叶枫点点头,从怀里掏出墨玉,指尖的至刚力缓缓注入,玉身泛出的蓝光顺着草叶蔓延,像一条隐形的线,很快就绕到了巨石后。他突然将掌心里的景天草粉往空中一撒,粉粒沾到晨露,瞬间燃起淡金色的小火花——火花落在死士的衣摆上,竟让他们藏在腰间的陶瓶露了形。

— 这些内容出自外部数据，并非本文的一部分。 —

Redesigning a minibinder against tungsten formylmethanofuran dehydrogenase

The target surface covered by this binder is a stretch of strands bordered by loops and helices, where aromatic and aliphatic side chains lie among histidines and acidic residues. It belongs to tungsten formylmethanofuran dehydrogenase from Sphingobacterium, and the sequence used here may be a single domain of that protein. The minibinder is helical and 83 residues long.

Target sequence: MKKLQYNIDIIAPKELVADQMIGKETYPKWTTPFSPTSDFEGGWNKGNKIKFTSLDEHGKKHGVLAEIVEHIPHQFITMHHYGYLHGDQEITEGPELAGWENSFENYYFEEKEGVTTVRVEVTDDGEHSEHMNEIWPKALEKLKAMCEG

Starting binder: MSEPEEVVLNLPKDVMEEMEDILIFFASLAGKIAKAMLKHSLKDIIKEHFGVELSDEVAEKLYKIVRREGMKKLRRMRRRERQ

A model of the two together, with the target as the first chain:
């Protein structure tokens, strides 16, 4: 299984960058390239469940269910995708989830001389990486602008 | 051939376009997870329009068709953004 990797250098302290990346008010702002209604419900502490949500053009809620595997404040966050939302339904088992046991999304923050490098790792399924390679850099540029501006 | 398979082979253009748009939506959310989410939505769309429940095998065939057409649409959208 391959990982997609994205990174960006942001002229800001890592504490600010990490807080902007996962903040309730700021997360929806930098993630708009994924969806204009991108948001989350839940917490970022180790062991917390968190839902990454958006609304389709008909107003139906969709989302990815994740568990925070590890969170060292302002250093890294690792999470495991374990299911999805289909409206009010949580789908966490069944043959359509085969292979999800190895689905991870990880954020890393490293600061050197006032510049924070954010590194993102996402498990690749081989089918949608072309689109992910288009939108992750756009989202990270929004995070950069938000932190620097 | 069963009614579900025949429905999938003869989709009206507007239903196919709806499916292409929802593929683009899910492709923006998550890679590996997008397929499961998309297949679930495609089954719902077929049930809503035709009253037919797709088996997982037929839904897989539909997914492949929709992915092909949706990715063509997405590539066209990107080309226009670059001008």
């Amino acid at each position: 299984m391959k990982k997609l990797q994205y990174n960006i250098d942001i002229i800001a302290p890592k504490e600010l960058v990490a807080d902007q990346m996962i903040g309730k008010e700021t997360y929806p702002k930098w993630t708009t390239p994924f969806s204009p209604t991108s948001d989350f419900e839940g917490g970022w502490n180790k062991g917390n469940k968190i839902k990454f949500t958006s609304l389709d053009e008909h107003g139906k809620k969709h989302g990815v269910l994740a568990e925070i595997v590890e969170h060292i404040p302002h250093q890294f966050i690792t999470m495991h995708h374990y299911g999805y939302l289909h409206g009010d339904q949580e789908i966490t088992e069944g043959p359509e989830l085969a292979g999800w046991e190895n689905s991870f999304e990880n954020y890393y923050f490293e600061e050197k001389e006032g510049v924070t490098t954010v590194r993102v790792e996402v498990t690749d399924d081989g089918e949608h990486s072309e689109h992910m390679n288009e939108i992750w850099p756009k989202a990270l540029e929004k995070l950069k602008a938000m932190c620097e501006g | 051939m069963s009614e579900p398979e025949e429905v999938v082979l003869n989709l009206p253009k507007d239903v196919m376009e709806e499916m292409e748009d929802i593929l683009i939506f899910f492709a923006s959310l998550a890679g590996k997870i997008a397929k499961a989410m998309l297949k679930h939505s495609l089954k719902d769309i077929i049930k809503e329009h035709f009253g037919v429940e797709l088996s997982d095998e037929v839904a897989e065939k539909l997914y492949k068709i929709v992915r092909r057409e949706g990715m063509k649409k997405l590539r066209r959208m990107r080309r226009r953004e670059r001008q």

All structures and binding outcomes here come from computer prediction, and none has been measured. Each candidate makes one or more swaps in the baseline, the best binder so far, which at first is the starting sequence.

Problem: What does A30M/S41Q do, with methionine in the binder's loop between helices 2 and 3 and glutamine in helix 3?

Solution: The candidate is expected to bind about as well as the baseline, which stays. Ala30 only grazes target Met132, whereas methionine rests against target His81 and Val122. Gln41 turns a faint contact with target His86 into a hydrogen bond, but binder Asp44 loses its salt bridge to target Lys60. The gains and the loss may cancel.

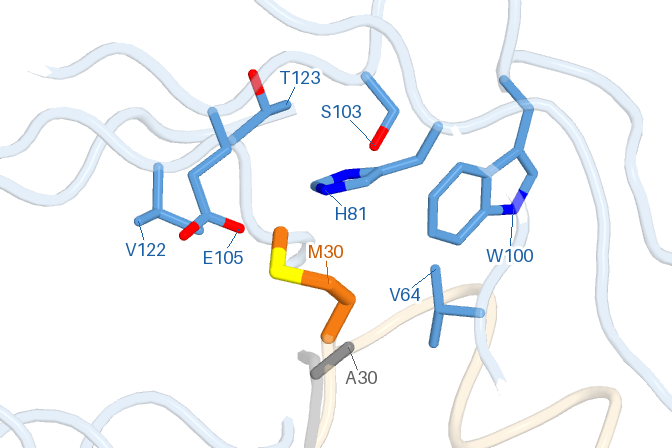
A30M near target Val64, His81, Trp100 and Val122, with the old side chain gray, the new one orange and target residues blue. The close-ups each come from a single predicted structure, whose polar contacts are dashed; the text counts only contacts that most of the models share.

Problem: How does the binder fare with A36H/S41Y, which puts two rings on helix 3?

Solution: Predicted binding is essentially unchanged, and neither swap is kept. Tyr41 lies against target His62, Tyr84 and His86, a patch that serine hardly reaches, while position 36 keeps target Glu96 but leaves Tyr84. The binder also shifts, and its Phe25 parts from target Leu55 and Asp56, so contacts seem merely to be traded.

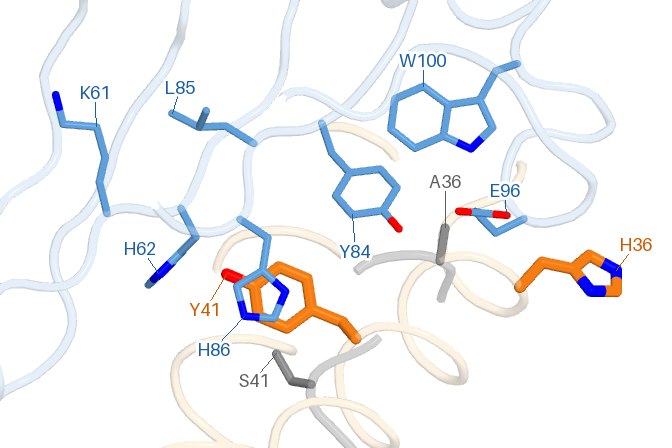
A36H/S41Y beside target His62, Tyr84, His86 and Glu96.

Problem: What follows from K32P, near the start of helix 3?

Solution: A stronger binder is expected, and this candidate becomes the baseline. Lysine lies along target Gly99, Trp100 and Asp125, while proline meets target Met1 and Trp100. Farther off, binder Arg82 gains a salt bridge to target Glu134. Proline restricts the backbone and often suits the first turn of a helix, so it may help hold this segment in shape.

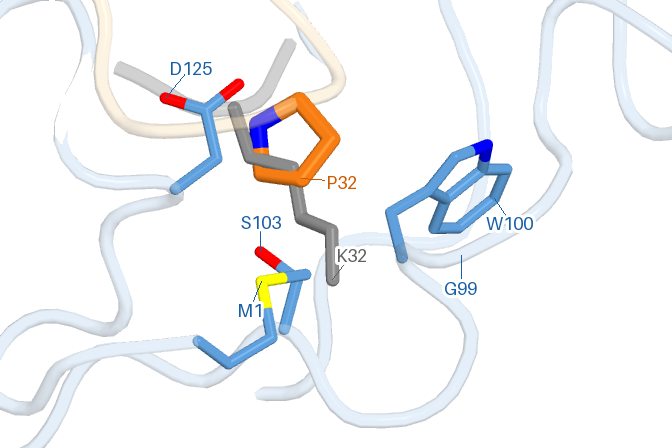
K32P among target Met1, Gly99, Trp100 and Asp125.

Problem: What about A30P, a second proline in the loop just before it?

“动手!”叶枫纵身跃起,掌心凝出几枚“阴阳破毒针”,针尖裹着墨玉的阴力,又沾了晨露的阳气,刚触到死士的腕穴,对方手里的陶瓶就“哐当”落地。死士们还没反应过来,洛倾雪已握着父亲留下的竹剑冲上前,剑刃挑开死士的衣襟——里面藏着的毒囊被晨露打湿,根本没法点燃。
“我爹说过,楚家死士的毒囊怕露水。”洛倾雪收剑时,竹剑上还沾着草叶,“快采阳和草,再晚晨露就干了。”
坡顶的阳和草果然如手记里写的那样,叶片边缘泛着金边,晨露沾在上面,像撒了碎银子。叶枫蹲下身,用竹片轻轻割下草叶,放进竹盒里——每一片都带着湿漉漉的露水,碰到盒壁时,竟泛出淡淡的金光。洛倾雪也跟着采,手指不小心碰到草叶,立刻觉得一股暖意顺着指尖流进经脉,之前被噬魂散残留影响的寒意,瞬间散了大半。
“这草的阳气真烈。”洛倾雪惊喜地说,刚要再采,远处突然传来马蹄声,尘土飞扬里,楚长风的锁魂刀闪着冷光——他竟带着十名死士追来了。
“把阳和草留下!”楚长风勒住马,锁魂刀指向叶枫,“李婶的毒撑不了多久,没有这草,她活不过今晚!”
叶枫将竹盒揣进怀里,掌心至刚力与墨玉阴力快速融合,新练的“阳和掌”在掌心泛着淡金光:“楚家害了那么多人,今天还想抢解药?”他不等楚长风动手,已纵身冲上前,掌风扫过草坡,晨露被震得飞起,沾在死士的刀上——那些淬了毒的刀刃,竟瞬间泛出黑沫,是阳气中和了毒素。
楚长风见状,从怀里掏出个黑陶瓶,将里面的噬魂散往空中一撒:“我看你怎么挡!”黑雾瞬间裹住叶枫,可刚碰到他周身的金光,就“滋滋”响着散了——阳和草的阳气顺着叶枫的经脉流转,竟在体外形成了一层护罩。
“不可能!”楚长风瞪大眼,叶枫已绕到他身后,一掌拍在他后背。楚长风喷出一口黑血,踉跄着转身,锁魂刀劈向叶枫的胸口,却被叶枫用竹片挡住——竹片上沾着阳和草的露水,刚碰到刀身,就燃起淡金色的火,刀上的蚀骨散瞬间被烧得干干净净。
“你爹洛伯当年就是被你们用这些阴毒害死的。”叶枫的声音冷得像冰,掌力陡然加重,楚长风重重摔在草坡上,挣扎着想爬起来,却发现经脉里的阴毒正被阳和草的阳气一点点逼出,手臂渐渐麻得动不了。